■ **ASSIGNED TASK**
Quote the entries below from the line with "User: What happens" through the line with "Expert: It is", both ends included, and only those lines.
++++ SUPPLIED INFORMATION ++++
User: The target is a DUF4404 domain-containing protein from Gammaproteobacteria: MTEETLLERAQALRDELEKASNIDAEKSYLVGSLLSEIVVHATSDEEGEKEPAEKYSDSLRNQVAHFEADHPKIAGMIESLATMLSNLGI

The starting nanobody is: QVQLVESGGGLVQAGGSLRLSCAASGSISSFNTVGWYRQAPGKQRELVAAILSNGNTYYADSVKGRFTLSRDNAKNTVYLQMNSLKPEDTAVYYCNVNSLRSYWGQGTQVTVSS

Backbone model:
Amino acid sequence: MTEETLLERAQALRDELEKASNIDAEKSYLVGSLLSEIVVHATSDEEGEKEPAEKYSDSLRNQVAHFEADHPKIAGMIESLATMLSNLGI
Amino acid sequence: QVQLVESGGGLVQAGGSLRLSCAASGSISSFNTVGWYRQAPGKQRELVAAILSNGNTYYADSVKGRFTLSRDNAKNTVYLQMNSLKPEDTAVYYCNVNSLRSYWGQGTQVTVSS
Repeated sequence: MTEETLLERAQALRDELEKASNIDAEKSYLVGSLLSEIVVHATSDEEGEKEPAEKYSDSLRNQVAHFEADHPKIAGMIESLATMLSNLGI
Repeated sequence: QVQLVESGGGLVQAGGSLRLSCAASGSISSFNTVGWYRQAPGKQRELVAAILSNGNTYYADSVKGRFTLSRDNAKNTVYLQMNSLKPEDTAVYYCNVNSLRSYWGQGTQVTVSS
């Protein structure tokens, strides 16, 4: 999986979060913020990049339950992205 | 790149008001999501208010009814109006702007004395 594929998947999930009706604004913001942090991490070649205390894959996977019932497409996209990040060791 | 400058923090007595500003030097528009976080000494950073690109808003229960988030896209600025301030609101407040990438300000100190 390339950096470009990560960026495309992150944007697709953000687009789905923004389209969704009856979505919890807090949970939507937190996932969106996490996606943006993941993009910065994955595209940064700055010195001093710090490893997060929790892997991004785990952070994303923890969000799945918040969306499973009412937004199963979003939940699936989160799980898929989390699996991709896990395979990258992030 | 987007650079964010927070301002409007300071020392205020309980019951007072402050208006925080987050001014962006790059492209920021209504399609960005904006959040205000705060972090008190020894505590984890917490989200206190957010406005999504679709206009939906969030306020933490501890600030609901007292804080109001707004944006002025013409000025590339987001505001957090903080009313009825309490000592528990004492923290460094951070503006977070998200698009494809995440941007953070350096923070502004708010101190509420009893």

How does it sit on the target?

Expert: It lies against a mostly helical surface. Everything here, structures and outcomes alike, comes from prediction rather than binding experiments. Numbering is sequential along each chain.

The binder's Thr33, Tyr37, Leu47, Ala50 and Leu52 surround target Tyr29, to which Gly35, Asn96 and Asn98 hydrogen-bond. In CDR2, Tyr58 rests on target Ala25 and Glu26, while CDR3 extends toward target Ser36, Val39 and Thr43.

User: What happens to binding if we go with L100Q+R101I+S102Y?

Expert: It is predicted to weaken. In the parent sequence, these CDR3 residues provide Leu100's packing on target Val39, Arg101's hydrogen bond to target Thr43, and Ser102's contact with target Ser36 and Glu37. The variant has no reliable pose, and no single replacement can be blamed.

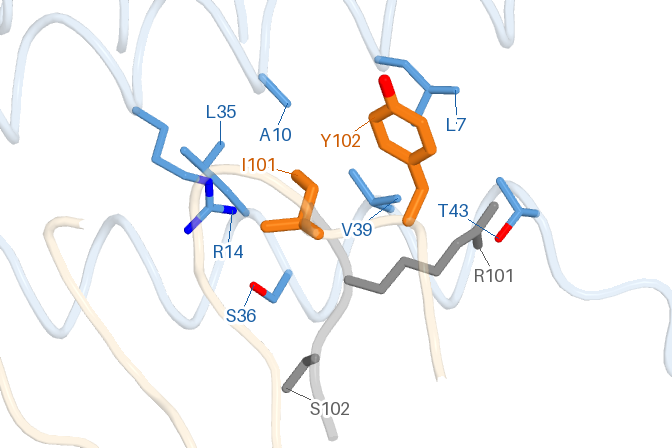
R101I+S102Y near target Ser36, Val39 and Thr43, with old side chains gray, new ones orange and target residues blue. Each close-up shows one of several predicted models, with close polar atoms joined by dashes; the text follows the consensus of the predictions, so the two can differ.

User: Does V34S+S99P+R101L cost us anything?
++++
■ **THE ANSWER**
User: What happens to binding if we go with L100Q+R101I+S102Y?

Expert: It is predicted to weaken. In the parent sequence, these CDR3 residues provide Leu100's packing on target Val39, Arg101's hydrogen bond to target Thr43, and Ser102's contact with target Ser36 and Glu37. The variant has no reliable pose, and no single replacement can be blamed.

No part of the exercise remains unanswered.